Why it matters: Dallas has a long, sordid history of housing segregation that the city has been trying to address with new policies.
- Nearly a quarter of Dallas' population is Black, according to the U.S. Census Bureau.
Between the lines: Equal access to housing isn't just about finding homes. It's also about the ability to build wealth through appreciating real estate.
The big picture: The national racial home-value gap is the smallest it's been in the past two decades, per Zillow.
- Despite being hit disproportionately hard by the pandemic, Black families' homes nationwide have appreciated more than any others since February 2020.
- Black homeownership increased 2% from 2019 to 2021, compared with 1.3% for the nation at large, according to data from the American Community Survey analyzed by the Urban Institute.
- Black women ages 45–54 and 75 and older saw the largest increase among Black homeowners during the pandemic, with 2.9 percentage points of growth, according to Zillow.
Yes, but: In Dallas, gaps in home values and home ownership are closing slower than the U.S. average, according to the Zillow analysis.
Context: The home-value gap across the country has dropped 2.5% over the last three years, according to Zillow.

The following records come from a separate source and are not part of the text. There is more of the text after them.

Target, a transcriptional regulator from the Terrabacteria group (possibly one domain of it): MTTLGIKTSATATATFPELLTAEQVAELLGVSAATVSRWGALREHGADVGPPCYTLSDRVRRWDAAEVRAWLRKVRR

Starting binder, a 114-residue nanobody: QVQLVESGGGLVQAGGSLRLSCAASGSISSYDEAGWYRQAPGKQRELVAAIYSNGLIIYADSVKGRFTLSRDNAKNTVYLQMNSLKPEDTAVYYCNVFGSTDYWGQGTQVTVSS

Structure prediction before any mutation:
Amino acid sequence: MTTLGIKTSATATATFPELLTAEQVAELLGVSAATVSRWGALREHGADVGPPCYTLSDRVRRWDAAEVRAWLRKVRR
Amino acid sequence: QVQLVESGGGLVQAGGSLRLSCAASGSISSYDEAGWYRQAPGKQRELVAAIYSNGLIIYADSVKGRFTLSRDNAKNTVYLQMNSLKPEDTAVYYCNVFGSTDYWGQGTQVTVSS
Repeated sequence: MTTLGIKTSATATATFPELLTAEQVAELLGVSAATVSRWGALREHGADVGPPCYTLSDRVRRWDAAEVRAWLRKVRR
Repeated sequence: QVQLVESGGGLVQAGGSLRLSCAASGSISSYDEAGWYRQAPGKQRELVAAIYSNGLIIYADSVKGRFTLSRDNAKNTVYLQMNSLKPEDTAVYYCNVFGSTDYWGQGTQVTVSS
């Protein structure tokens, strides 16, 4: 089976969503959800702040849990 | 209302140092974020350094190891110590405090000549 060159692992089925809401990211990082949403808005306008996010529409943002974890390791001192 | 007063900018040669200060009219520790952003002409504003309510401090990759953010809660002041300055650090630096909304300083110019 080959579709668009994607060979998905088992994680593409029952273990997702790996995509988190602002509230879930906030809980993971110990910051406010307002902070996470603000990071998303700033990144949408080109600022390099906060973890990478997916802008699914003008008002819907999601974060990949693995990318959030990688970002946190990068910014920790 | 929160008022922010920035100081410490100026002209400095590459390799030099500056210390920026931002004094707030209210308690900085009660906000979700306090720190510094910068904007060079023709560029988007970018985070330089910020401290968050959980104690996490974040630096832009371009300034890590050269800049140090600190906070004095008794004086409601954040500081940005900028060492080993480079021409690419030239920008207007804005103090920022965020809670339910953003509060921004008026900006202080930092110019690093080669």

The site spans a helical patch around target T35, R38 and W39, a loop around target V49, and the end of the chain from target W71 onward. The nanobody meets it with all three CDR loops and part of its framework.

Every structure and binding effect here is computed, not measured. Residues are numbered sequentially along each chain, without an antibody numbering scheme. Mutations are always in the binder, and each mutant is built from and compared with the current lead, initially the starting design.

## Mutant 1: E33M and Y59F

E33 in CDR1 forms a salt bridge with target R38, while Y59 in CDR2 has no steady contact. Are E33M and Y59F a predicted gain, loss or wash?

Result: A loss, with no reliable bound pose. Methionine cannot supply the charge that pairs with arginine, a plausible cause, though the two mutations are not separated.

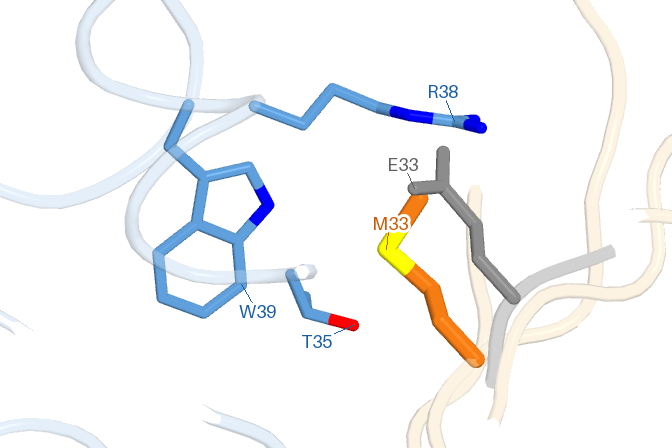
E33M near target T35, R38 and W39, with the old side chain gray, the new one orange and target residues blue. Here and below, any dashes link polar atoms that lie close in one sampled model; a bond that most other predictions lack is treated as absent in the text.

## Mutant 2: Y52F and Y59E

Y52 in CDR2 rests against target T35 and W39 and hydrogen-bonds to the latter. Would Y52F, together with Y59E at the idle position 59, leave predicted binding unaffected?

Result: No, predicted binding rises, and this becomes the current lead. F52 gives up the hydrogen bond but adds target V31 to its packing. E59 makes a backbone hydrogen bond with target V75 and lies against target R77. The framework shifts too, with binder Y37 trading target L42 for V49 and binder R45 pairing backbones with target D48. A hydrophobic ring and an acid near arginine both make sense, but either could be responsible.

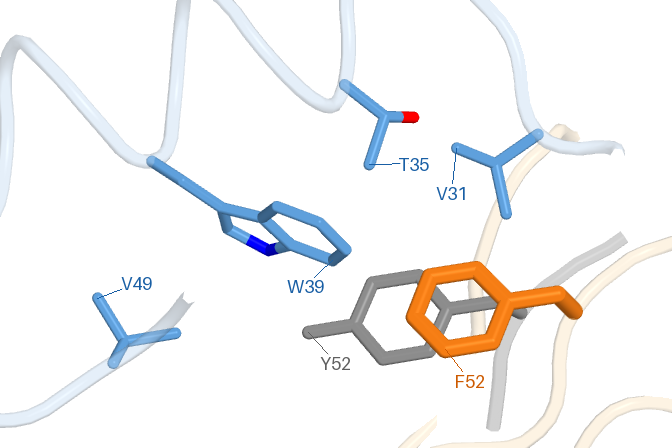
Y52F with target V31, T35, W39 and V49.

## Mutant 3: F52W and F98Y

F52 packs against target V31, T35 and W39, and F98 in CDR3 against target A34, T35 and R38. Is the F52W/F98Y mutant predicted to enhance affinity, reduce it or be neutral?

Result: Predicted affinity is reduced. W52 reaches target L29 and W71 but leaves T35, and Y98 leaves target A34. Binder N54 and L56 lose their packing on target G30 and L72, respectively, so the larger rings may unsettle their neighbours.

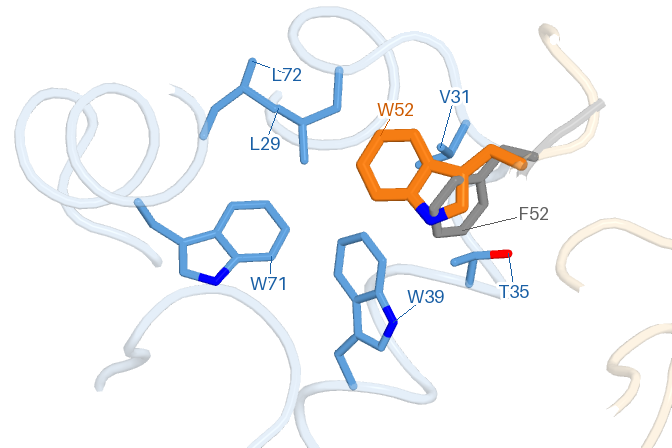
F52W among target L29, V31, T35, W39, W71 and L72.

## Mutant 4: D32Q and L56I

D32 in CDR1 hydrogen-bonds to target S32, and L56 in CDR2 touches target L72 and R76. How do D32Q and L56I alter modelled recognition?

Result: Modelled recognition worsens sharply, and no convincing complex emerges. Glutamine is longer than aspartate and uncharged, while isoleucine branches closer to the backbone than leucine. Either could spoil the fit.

In some areas — like Detroit — it shrunk by 9 percentage points.
Zoom in: In Dallas, the home-value gap shrunk just 1%.
- In Austin, it's even smaller, at 0.1%.
- In some cities, like Los Angeles and Seattle, the gap actually increased.
By the numbers: The typical value of a Black-owned home in North Texas is $301,292, nearly $60,000 less than the overall typical value of local homes, per Zillow.
- Black families in the Dallas-Fort Worth area are 31.7% less likely to own a home, compared with white families, according to the company's analysis.
The bottom line: "Due to years of redlining and other forms of systemic discrimination, housing disparities between Black and white families persist," Nicole Bachaud, senior economist at Zillow, said in a statement.
- "Policies and interventions like expanding access to credit, building more affordable homes and finding new approaches to mitigate appraisal bias are keys to achieving housing equity."